For the entries that follow, retype exactly the lines from the one containing "Engineer: What does D20->L do alone?" to the one containing "Engineer: On that", inclusive, and only those. Images stay out of the copy.

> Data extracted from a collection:
........
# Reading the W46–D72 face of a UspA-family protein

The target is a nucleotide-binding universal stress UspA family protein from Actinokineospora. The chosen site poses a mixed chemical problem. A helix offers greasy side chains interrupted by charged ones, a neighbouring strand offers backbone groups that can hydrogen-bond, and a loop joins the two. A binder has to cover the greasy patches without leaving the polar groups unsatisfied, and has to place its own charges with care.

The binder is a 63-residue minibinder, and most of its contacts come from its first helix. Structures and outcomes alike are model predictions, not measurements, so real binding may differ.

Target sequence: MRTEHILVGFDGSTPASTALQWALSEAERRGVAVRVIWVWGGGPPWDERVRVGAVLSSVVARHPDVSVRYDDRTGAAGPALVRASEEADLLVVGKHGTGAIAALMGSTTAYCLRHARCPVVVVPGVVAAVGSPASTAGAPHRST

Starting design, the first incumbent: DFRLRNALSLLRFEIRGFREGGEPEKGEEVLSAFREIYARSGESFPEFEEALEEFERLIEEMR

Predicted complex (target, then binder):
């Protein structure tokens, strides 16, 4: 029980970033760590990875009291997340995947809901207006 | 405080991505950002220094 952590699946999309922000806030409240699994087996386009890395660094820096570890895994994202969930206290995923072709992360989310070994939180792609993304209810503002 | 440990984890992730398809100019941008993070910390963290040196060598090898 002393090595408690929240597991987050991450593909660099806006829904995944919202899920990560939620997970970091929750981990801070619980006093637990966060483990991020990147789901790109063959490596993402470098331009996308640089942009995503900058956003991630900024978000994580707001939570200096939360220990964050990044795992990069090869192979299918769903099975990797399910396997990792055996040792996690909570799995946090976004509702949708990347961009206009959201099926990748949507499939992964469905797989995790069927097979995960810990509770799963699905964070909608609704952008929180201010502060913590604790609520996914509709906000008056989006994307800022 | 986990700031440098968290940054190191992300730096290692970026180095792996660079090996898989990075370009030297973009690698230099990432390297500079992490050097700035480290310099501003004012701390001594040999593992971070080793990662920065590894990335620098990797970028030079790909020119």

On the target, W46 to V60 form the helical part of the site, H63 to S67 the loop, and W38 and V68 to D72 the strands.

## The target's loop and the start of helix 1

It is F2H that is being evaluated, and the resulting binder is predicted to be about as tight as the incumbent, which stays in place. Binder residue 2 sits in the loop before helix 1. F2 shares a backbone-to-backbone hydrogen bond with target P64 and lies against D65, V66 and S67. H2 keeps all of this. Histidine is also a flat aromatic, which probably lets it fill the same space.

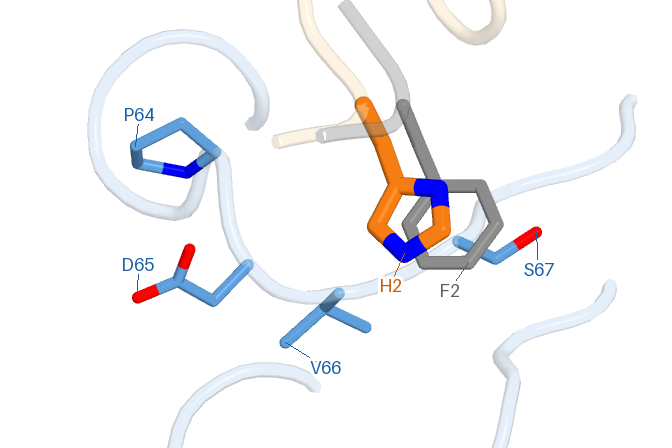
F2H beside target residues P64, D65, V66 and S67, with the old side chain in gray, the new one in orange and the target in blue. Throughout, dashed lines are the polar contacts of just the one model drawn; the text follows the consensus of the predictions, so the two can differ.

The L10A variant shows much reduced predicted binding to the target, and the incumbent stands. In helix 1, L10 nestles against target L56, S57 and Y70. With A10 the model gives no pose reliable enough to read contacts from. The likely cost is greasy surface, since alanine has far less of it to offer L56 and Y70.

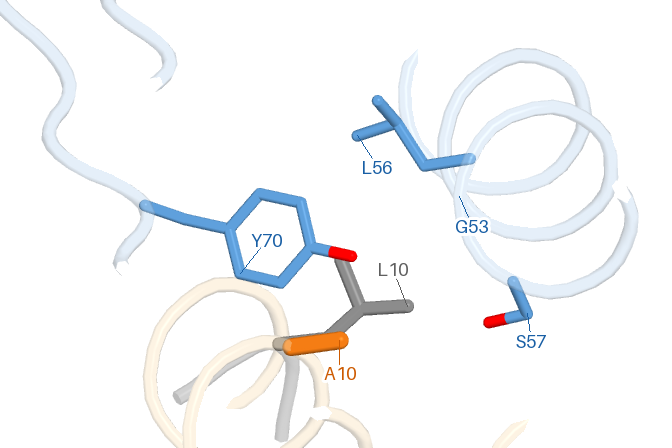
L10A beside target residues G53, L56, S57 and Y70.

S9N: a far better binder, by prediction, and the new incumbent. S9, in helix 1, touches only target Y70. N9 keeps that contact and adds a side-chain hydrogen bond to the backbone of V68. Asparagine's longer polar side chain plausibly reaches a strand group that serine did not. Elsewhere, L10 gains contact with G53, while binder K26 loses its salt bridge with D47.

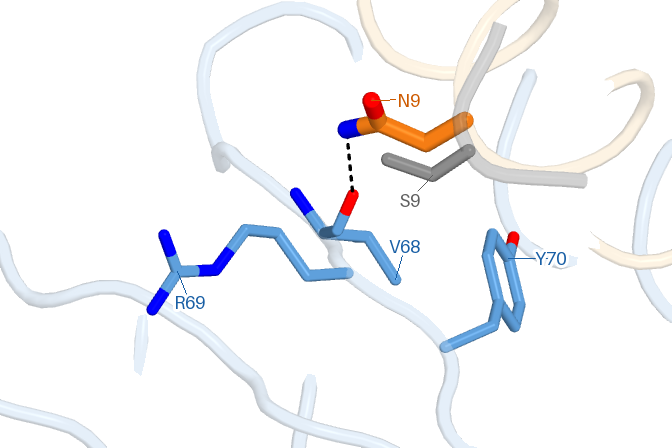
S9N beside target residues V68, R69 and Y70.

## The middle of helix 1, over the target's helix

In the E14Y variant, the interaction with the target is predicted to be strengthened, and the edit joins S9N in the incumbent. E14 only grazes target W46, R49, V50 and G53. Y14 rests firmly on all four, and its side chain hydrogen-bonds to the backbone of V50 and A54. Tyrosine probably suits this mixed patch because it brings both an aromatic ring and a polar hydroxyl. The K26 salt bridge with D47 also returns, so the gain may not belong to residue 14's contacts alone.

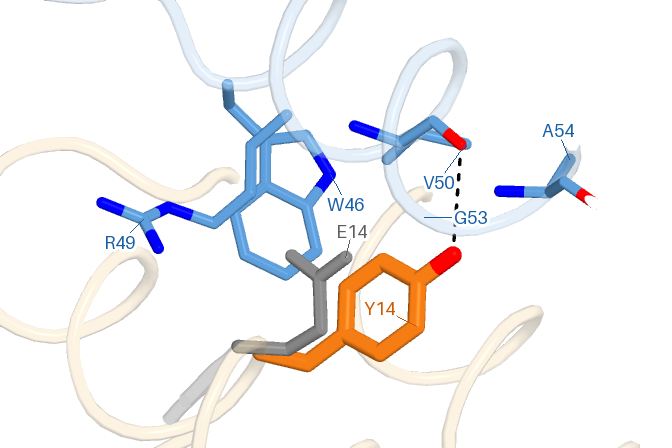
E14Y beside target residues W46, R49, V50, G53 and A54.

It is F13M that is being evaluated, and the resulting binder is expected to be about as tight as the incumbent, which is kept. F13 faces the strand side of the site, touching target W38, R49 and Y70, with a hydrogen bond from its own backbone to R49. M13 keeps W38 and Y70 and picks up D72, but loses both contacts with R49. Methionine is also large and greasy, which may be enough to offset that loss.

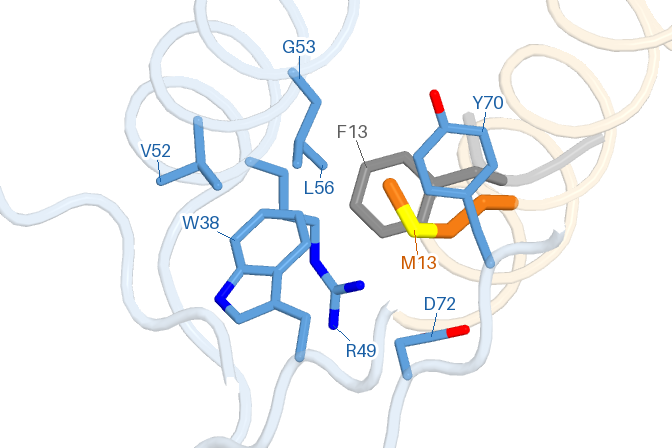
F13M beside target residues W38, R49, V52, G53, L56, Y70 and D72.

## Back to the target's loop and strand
........
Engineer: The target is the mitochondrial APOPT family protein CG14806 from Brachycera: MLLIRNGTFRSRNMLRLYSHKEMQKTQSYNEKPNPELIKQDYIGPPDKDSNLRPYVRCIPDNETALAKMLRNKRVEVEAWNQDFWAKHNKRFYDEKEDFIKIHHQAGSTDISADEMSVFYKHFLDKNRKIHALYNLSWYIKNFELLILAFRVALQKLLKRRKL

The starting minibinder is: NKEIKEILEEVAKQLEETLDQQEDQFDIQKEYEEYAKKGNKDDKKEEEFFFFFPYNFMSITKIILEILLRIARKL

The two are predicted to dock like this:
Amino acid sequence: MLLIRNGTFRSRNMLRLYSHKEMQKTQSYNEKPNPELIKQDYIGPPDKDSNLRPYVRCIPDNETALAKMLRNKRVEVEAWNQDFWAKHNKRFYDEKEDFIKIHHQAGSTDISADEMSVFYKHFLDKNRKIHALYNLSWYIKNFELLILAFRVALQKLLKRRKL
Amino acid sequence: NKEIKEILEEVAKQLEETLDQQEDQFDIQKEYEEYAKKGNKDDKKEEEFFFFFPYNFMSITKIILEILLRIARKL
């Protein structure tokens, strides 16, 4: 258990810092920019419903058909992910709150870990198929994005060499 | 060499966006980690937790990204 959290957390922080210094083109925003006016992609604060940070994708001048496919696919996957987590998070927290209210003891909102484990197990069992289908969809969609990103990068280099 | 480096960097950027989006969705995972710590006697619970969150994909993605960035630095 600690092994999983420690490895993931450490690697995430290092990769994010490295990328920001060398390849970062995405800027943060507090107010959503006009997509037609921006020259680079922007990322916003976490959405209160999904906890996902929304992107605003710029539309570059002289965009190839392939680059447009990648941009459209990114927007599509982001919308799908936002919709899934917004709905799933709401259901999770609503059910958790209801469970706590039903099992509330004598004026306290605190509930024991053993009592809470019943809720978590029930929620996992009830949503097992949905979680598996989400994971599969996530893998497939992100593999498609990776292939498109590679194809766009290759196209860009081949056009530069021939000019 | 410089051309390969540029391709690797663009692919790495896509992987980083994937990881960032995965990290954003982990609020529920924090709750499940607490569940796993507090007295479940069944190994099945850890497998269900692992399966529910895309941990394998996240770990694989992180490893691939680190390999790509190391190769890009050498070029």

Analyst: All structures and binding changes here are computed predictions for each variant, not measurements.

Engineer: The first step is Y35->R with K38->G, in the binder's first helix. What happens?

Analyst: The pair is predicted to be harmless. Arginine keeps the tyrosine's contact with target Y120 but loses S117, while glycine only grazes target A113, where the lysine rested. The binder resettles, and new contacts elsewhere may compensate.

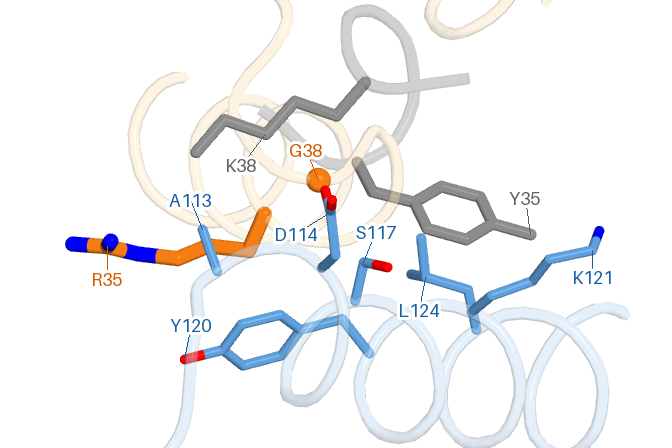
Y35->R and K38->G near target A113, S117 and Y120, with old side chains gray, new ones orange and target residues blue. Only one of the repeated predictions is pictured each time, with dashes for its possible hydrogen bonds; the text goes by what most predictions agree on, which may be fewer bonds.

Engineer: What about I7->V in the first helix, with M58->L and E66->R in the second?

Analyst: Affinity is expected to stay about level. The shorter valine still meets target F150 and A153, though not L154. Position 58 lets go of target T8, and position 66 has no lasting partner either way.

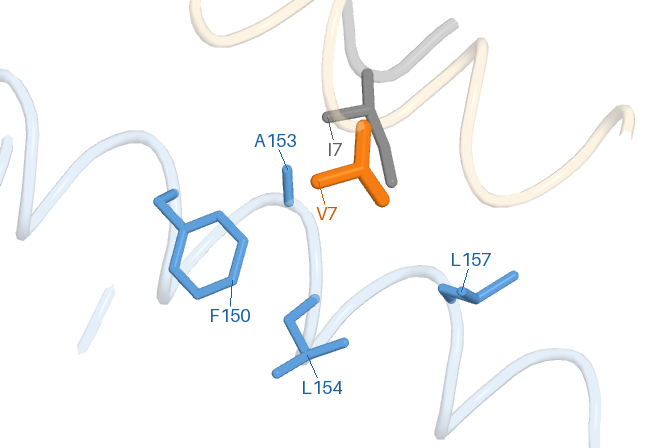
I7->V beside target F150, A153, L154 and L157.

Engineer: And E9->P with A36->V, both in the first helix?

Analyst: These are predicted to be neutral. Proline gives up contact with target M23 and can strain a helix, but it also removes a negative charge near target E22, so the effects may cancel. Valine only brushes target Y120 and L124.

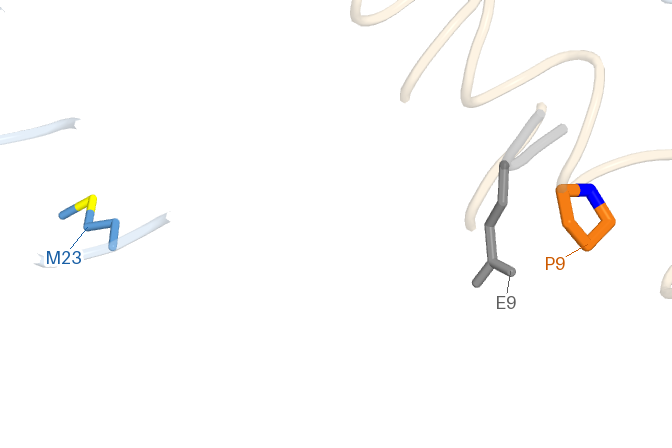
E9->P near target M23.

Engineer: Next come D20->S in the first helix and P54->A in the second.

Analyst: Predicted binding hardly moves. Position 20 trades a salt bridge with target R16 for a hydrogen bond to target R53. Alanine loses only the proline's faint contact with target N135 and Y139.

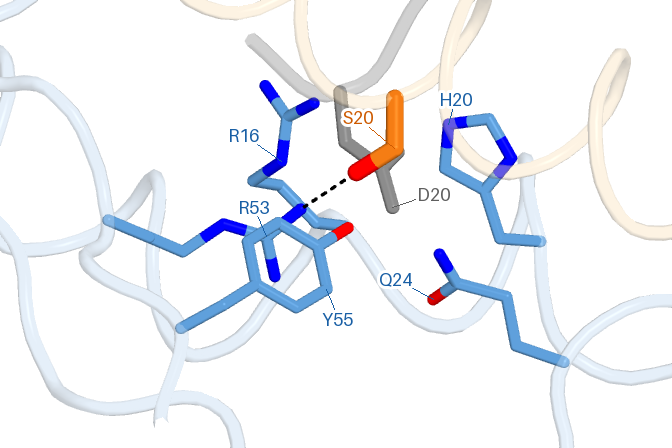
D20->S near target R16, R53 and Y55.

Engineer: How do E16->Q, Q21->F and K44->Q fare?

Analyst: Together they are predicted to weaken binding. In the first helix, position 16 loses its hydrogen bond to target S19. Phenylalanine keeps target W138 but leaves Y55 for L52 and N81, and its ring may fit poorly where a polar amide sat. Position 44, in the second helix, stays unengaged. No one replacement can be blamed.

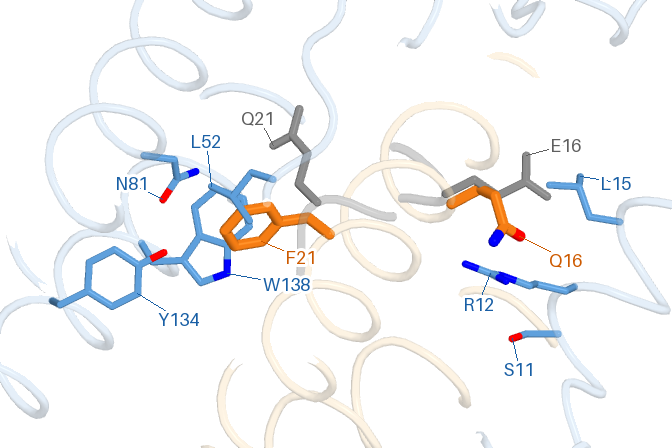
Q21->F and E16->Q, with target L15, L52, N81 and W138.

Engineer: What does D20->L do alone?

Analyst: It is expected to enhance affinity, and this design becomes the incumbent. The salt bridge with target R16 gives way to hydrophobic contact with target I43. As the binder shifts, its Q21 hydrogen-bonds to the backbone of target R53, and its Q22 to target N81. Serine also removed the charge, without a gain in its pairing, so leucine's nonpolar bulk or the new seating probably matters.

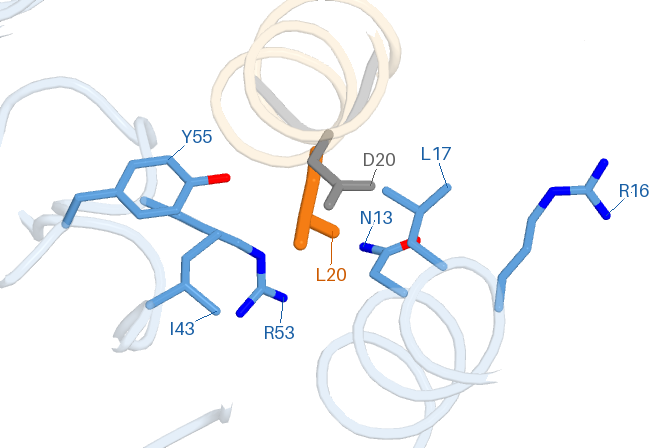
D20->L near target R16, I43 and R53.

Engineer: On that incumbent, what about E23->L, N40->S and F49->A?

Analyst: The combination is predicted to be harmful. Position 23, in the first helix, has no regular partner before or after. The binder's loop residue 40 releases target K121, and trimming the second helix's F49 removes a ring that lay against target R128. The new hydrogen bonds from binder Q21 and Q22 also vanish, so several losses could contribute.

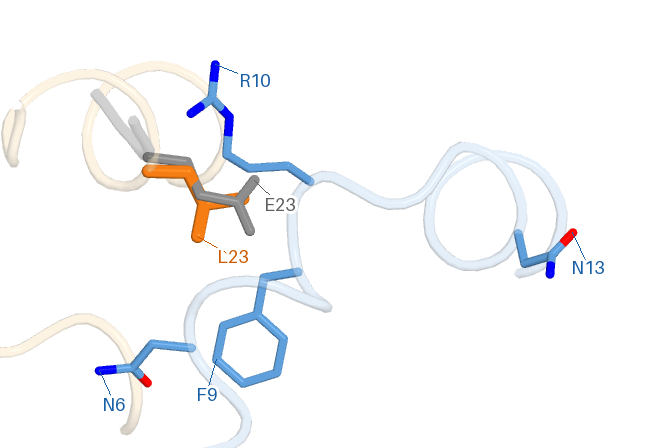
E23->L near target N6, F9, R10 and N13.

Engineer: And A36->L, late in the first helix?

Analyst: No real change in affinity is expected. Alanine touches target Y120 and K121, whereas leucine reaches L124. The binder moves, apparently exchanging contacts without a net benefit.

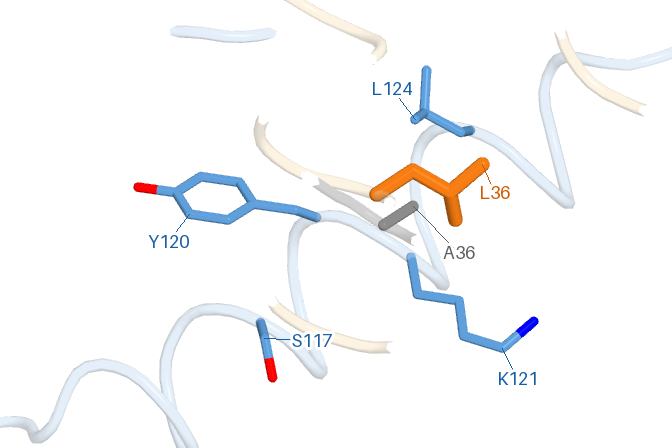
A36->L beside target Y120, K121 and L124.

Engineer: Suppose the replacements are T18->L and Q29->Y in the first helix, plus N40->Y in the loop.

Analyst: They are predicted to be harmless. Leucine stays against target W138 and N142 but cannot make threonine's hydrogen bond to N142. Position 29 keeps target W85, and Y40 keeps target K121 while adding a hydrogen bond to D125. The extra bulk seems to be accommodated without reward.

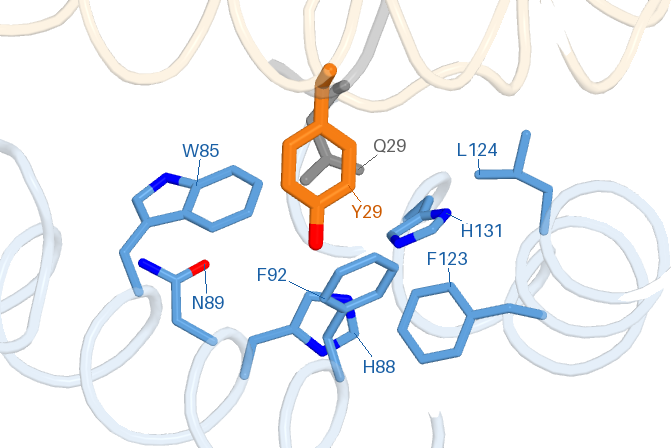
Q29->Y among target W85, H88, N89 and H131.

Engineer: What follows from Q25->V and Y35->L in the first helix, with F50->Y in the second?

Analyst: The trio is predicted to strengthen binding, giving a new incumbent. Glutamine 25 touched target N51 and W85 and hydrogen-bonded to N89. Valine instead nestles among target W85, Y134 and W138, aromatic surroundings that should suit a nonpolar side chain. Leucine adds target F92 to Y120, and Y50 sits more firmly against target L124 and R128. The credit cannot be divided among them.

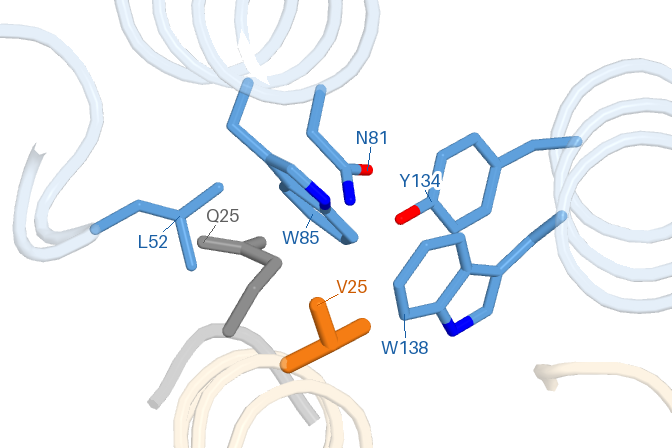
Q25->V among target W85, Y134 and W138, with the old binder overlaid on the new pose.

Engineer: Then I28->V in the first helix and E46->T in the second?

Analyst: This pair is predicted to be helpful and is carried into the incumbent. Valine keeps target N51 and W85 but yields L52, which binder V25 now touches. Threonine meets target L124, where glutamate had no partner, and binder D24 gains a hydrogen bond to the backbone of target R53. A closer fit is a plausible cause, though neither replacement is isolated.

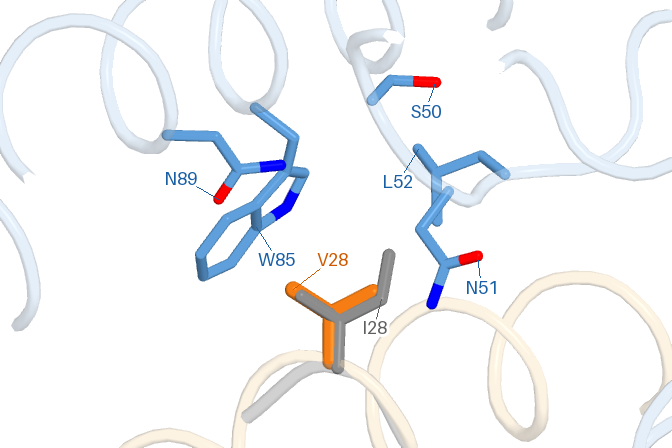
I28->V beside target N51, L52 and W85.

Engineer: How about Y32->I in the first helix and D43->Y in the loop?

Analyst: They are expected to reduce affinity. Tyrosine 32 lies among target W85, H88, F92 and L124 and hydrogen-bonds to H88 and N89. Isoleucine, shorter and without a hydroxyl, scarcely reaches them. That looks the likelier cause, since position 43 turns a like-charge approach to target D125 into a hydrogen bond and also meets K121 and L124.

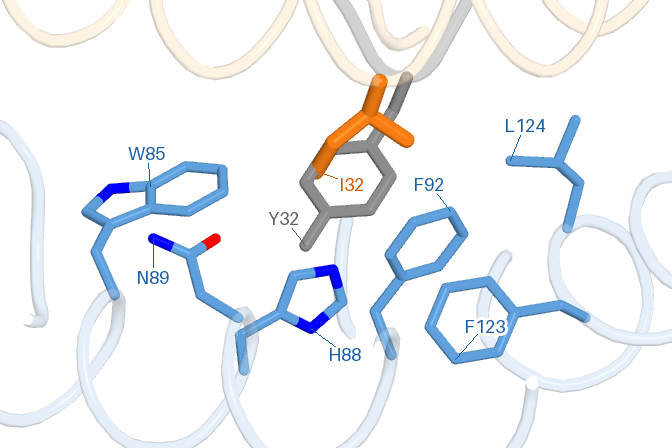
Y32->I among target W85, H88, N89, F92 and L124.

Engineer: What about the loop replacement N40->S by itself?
........
> Written response:
Engineer: What does D20->L do alone?

Analyst: It is expected to enhance affinity, and this design becomes the incumbent. The salt bridge with target R16 gives way to hydrophobic contact with target I43. As the binder shifts, its Q21 hydrogen-bonds to the backbone of target R53, and its Q22 to target N81. Serine also removed the charge, without a gain in its pairing, so leucine's nonpolar bulk or the new seating probably matters.

D20->L near target R16, I43 and R53.

Engineer: On that incumbent, what about E23->L, N40->S and F49->A?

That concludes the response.